• **Dataset records**:

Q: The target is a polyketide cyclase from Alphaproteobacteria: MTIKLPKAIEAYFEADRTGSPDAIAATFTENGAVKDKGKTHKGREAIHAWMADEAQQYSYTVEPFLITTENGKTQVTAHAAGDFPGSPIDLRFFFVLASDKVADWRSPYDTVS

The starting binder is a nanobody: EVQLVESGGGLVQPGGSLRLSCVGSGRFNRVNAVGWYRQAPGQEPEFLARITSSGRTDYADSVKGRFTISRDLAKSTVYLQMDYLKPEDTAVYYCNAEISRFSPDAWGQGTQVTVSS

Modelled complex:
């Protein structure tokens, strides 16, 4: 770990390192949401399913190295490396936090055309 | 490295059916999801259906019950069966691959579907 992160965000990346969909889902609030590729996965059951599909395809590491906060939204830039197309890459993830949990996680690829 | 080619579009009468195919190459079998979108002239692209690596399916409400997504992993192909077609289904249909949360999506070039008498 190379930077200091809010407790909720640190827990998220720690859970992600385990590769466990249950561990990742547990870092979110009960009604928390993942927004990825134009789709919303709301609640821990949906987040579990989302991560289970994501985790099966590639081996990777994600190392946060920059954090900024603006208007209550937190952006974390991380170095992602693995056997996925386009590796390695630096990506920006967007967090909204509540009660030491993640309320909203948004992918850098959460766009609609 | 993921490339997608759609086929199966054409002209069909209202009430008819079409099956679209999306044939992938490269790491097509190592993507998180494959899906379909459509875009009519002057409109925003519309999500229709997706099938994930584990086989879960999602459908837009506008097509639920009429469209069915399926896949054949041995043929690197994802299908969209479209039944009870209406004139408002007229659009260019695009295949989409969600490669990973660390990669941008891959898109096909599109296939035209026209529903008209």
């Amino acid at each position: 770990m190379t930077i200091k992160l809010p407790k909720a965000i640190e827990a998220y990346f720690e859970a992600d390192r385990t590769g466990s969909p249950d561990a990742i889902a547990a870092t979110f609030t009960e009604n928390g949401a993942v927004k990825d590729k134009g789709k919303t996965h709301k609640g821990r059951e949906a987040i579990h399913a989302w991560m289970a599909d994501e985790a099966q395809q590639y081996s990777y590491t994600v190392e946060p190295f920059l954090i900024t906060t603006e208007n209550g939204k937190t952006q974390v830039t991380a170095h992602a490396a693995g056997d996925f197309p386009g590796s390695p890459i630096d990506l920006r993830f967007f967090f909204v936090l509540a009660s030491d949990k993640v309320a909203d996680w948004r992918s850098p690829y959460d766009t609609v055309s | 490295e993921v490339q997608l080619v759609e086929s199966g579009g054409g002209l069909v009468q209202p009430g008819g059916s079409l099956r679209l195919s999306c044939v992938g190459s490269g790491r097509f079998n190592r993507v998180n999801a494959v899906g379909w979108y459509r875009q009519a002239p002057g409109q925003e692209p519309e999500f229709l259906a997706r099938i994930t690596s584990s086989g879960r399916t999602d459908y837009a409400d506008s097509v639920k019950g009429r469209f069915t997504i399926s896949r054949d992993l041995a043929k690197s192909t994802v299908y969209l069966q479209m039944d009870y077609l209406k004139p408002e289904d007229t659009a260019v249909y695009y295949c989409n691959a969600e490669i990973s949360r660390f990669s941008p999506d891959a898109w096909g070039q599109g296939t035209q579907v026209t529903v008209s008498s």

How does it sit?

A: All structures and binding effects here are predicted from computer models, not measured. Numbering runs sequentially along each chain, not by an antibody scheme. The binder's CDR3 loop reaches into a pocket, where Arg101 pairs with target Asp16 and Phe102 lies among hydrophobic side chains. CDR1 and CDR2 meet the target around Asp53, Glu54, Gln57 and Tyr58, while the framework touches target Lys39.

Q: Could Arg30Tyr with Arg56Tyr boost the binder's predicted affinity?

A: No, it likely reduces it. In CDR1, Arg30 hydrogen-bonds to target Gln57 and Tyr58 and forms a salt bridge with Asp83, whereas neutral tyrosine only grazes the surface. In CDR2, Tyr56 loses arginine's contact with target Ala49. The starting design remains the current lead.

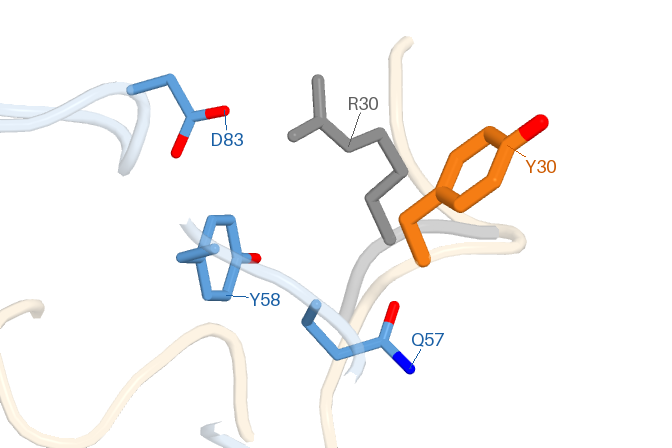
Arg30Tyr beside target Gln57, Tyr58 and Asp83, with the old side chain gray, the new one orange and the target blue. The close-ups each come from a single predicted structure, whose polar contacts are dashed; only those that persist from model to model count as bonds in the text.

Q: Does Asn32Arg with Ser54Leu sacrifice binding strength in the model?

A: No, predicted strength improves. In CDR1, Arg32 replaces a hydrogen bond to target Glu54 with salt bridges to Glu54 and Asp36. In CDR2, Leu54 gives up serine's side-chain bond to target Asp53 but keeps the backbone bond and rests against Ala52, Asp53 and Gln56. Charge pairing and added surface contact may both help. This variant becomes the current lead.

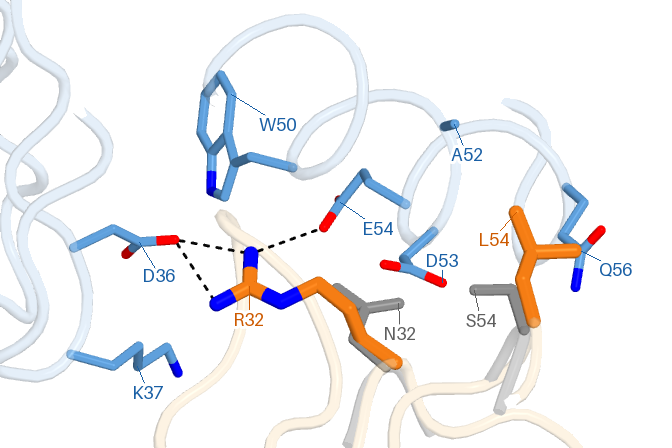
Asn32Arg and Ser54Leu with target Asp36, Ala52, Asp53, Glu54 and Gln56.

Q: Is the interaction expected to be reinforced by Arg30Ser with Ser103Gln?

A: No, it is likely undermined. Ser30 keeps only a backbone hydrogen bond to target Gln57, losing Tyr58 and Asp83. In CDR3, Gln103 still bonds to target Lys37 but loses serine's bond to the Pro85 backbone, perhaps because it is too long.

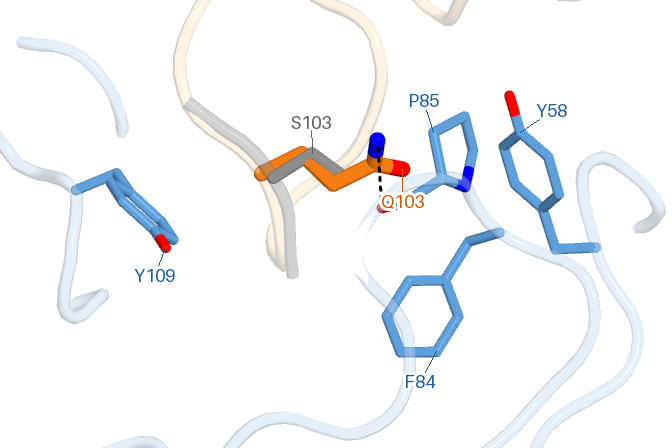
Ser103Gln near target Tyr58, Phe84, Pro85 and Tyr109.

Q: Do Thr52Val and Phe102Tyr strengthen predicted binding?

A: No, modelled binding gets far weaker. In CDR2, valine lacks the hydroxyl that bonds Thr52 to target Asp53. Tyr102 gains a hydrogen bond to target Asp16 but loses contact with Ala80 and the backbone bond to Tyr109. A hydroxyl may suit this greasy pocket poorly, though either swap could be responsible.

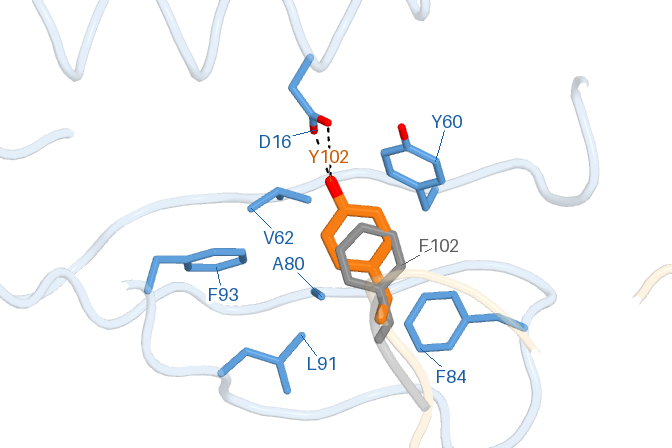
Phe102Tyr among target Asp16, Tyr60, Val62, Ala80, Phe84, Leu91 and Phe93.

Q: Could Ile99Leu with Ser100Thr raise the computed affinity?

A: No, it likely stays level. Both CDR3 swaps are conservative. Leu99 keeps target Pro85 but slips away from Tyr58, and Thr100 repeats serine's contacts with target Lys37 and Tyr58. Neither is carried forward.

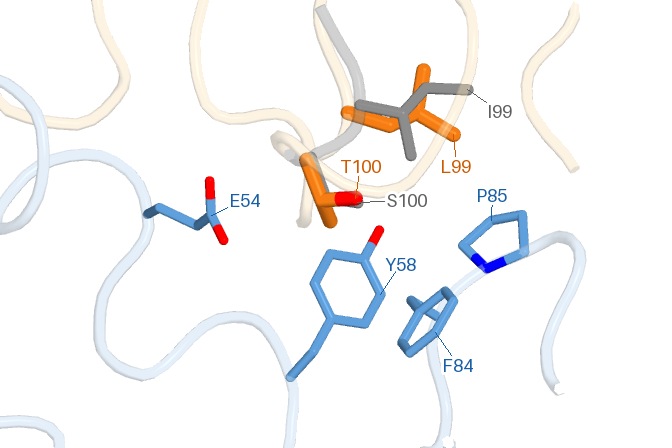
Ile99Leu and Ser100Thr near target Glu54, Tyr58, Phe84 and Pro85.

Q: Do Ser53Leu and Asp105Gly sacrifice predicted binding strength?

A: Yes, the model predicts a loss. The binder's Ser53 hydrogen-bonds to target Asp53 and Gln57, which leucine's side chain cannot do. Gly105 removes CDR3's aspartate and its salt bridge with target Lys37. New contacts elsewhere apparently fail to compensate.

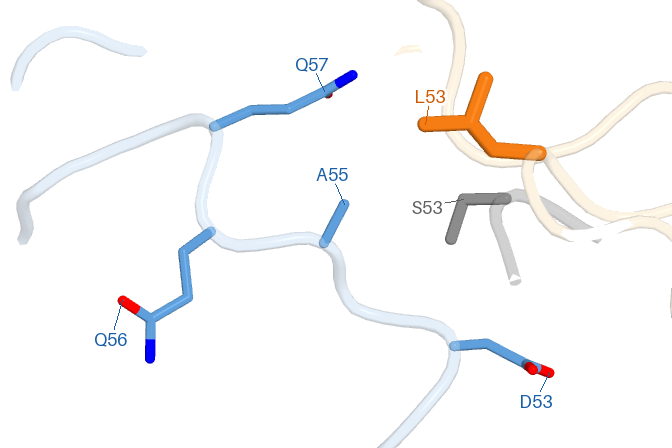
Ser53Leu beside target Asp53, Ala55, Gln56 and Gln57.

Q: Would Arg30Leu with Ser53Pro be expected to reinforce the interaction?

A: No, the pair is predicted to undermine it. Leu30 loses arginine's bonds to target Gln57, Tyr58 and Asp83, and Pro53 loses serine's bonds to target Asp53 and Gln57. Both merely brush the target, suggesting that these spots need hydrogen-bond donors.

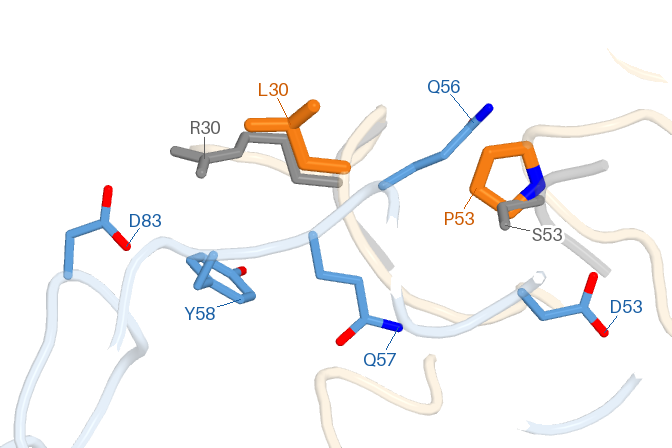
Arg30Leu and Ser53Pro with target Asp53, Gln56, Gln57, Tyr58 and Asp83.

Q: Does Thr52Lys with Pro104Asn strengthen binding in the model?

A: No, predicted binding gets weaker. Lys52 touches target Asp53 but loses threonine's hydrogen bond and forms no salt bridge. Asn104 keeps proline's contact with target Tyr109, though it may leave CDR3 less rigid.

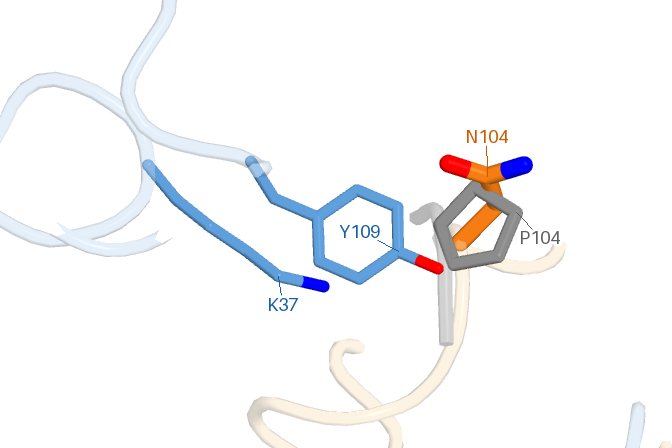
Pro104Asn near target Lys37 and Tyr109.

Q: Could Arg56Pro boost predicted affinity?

• **Problem requirements**:
Write out exactly the lines above from the line with "A: All structures" through the line with "Q: Could Arg30Tyr", both of them included, and leave out all other lines.

• **Written response**:
A: All structures and binding effects here are predicted from computer models, not measured. Numbering runs sequentially along each chain, not by an antibody scheme. The binder's CDR3 loop reaches into a pocket, where Arg101 pairs with target Asp16 and Phe102 lies among hydrophobic side chains. CDR1 and CDR2 meet the target around Asp53, Glu54, Gln57 and Tyr58, while the framework touches target Lys39.

Q: Could Arg30Tyr with Arg56Tyr boost the binder's predicted affinity?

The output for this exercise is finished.